• TASK TO COMPLETE: Look below for the line containing "# Recognition of"; from there, print each line exactly up to and including the line containing "A phenylalanine in", and stop.

Data entries:
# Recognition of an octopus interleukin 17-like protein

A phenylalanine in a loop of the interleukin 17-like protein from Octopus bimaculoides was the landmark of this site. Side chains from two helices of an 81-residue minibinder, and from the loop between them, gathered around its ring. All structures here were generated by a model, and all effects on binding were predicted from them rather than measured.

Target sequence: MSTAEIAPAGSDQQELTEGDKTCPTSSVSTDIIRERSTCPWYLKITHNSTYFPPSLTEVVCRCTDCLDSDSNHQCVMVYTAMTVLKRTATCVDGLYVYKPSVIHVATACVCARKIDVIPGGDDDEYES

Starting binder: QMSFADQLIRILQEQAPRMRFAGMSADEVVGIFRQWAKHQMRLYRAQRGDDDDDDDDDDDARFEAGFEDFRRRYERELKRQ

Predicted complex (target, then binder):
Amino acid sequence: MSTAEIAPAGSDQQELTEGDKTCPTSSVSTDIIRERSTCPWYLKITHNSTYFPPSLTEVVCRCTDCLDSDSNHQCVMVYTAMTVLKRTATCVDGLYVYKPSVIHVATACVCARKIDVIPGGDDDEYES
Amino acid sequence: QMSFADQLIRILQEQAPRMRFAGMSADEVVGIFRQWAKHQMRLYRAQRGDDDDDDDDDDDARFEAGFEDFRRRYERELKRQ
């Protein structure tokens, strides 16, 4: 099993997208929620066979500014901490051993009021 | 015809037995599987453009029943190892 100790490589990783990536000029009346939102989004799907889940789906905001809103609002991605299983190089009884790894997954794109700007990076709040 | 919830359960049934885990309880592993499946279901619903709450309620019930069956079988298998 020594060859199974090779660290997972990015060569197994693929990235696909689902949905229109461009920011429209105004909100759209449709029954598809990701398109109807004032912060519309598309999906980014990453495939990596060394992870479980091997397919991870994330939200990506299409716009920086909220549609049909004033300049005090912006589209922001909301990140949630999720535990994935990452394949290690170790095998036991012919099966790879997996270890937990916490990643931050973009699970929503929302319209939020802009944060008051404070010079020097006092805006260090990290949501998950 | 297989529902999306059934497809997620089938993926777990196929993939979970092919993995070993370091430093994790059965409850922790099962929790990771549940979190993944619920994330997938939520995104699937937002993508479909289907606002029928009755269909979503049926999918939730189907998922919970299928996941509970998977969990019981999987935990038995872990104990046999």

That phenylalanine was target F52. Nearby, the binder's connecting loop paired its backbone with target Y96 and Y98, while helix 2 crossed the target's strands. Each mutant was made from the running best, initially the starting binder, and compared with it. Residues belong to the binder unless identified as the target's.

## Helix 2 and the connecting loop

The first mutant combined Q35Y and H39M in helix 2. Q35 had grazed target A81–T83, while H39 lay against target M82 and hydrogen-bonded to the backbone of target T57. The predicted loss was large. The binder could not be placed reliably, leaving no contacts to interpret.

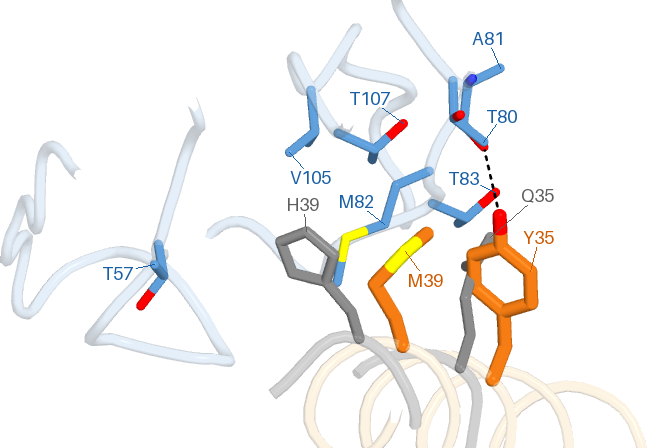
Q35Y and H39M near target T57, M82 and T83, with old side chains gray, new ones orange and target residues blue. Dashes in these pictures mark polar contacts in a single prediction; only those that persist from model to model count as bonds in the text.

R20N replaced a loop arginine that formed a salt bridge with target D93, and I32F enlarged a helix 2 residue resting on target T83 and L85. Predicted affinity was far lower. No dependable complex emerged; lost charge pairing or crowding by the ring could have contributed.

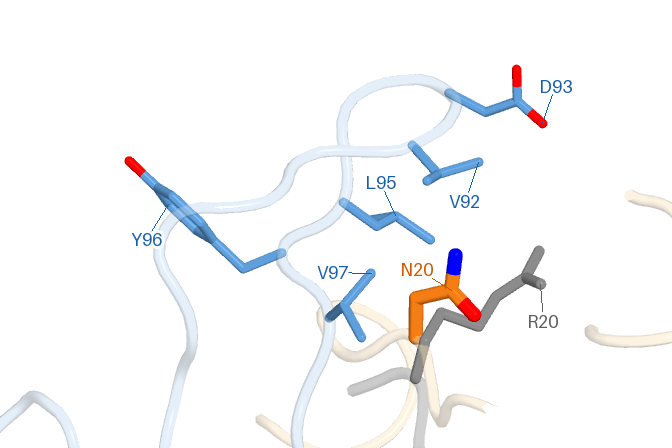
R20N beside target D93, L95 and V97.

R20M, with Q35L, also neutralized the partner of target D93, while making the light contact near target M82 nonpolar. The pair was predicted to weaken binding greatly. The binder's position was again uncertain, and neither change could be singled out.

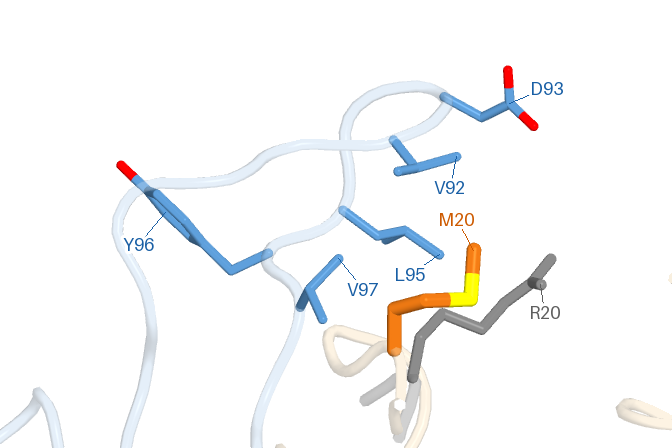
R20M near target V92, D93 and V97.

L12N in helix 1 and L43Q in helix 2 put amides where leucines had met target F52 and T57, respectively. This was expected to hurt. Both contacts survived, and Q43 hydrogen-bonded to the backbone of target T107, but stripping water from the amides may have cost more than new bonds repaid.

--

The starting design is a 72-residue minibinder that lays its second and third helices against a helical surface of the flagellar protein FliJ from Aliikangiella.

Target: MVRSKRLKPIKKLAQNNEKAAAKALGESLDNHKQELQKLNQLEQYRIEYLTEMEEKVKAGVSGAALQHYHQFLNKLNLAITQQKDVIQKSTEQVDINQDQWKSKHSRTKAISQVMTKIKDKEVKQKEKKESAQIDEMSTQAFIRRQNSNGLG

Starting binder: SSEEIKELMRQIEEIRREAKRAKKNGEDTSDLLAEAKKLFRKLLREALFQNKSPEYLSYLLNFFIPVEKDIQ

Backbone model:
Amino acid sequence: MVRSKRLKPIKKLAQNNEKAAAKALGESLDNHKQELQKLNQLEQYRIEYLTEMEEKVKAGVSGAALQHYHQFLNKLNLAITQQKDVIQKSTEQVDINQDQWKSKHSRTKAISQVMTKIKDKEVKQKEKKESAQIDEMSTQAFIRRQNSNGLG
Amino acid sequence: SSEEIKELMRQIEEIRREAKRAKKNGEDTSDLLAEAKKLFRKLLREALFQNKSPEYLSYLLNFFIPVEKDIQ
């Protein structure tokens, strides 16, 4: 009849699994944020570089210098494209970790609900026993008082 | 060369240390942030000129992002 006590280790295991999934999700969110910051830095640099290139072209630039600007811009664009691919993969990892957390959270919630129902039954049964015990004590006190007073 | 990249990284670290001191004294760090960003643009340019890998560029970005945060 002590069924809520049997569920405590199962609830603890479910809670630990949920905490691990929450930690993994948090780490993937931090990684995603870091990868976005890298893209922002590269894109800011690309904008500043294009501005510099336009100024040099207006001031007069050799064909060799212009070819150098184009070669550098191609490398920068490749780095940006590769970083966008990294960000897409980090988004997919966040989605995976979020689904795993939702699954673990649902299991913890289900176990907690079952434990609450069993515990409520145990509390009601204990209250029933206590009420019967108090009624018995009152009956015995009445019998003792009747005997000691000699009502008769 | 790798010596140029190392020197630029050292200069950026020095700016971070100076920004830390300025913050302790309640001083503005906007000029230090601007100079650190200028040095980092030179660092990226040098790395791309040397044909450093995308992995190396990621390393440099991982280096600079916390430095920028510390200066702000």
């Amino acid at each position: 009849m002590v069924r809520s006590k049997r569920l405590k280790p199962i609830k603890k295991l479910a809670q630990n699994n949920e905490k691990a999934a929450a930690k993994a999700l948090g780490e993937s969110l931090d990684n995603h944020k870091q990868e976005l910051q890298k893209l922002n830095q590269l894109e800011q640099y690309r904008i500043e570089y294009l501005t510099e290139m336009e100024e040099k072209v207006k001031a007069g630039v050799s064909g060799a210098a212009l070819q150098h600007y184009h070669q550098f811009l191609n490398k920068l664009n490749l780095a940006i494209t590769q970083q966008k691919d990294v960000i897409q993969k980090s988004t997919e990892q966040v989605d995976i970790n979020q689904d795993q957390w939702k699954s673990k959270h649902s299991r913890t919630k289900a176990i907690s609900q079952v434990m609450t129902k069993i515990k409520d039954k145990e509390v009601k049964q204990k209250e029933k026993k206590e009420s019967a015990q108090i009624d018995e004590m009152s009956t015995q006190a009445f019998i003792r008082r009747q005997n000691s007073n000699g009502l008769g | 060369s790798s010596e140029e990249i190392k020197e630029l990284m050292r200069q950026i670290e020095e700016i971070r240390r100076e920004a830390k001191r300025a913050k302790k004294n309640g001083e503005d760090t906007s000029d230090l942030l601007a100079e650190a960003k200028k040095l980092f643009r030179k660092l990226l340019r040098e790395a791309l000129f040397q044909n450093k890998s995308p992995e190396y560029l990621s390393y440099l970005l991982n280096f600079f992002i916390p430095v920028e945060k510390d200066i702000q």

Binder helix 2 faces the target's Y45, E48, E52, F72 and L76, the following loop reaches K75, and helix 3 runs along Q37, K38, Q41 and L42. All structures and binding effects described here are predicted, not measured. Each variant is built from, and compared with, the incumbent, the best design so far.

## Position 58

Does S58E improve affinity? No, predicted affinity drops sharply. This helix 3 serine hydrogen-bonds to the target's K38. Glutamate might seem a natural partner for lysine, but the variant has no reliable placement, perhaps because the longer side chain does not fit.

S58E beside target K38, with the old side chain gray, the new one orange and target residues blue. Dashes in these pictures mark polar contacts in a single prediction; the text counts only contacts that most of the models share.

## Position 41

• ANSWER SECTION:
# Recognition of an octopus interleukin 17-like protein

A phenylalanine in a loop of the interleukin 17-like protein from Octopus bimaculoides was the landmark of this site. Side chains from two helices of an 81-residue minibinder, and from the loop between them, gathered around its ring. All structures here were generated by a model, and all effects on binding were predicted from them rather than measured.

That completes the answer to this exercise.